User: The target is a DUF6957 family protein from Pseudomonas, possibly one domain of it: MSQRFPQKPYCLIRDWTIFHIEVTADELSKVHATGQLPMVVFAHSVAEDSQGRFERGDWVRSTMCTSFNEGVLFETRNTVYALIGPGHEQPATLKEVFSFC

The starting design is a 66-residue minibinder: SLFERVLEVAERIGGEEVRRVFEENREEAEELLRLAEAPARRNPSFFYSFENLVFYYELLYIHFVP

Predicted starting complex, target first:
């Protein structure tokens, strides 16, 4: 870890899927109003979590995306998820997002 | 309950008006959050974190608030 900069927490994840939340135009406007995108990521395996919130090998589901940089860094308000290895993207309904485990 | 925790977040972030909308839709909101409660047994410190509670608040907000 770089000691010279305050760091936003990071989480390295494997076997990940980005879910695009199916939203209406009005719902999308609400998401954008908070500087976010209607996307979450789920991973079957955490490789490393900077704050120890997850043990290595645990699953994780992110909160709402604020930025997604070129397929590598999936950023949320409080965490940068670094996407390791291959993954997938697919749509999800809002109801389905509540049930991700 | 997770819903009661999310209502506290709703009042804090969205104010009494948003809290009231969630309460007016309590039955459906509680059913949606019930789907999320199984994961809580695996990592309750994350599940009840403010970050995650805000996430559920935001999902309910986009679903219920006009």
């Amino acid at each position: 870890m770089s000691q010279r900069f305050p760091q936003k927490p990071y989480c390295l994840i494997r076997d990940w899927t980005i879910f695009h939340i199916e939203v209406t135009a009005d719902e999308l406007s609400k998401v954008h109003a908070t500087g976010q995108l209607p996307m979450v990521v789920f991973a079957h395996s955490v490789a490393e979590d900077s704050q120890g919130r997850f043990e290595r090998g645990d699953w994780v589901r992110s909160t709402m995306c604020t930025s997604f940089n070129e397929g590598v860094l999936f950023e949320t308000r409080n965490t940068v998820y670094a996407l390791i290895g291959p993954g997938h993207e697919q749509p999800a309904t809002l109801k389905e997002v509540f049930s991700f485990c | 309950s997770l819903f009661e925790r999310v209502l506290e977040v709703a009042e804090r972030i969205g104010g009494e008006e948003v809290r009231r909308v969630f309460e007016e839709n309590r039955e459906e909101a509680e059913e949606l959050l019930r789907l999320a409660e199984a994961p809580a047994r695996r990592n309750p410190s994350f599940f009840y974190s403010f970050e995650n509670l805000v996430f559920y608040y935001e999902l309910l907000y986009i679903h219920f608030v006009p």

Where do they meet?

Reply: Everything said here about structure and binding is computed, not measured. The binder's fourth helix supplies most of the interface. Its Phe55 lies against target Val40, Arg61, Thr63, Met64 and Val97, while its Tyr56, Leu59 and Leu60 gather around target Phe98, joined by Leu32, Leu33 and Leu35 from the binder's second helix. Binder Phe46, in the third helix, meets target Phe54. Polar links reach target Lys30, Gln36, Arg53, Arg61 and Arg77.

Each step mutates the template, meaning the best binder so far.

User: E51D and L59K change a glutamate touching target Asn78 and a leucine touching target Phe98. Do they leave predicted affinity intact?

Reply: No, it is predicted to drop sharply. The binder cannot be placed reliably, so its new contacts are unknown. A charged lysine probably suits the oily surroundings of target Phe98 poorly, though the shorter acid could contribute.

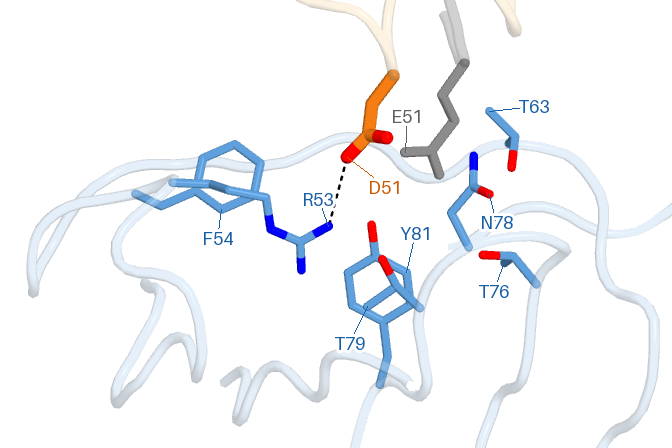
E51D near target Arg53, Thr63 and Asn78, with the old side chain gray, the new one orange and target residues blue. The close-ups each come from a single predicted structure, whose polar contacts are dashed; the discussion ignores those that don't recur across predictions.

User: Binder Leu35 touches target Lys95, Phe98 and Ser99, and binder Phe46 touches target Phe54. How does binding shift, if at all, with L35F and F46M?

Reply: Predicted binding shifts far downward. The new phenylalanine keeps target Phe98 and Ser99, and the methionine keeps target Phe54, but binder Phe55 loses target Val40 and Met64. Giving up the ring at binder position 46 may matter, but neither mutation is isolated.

* [Exercise objective]: When the line with "acid at each" is reached in the data above, begin copying, and stop after the line with "Each step mutates"; copy each line exactly, both ends included.

* [Expected output]:
């Amino acid at each position: 870890m770089s000691q010279r900069f305050p760091q936003k927490p990071y989480c390295l994840i494997r076997d990940w899927t980005i879910f695009h939340i199916e939203v209406t135009a009005d719902e999308l406007s609400k998401v954008h109003a908070t500087g976010q995108l209607p996307m979450v990521v789920f991973a079957h395996s955490v490789a490393e979590d900077s704050q120890g919130r997850f043990e290595r090998g645990d699953w994780v589901r992110s909160t709402m995306c604020t930025s997604f940089n070129e397929g590598v860094l999936f950023e949320t308000r409080n965490t940068v998820y670094a996407l390791i290895g291959p993954g997938h993207e697919q749509p999800a309904t809002l109801k389905e997002v509540f049930s991700f485990c | 309950s997770l819903f009661e925790r999310v209502l506290e977040v709703a009042e804090r972030i969205g104010g009494e008006e948003v809290r009231r909308v969630f309460e007016e839709n309590r039955e459906e909101a509680e059913e949606l959050l019930r789907l999320a409660e199984a994961p809580a047994r695996r990592n309750p410190s994350f599940f009840y974190s403010f970050e995650n509670l805000v996430f559920y608040y935001e999902l309910l907000y986009i679903h219920f608030v006009p």

Where do they meet?

Reply: Everything said here about structure and binding is computed, not measured. The binder's fourth helix supplies most of the interface. Its Phe55 lies against target Val40, Arg61, Thr63, Met64 and Val97, while its Tyr56, Leu59 and Leu60 gather around target Phe98, joined by Leu32, Leu33 and Leu35 from the binder's second helix. Binder Phe46, in the third helix, meets target Phe54. Polar links reach target Lys30, Gln36, Arg53, Arg61 and Arg77.

Each step mutates the template, meaning the best binder so far.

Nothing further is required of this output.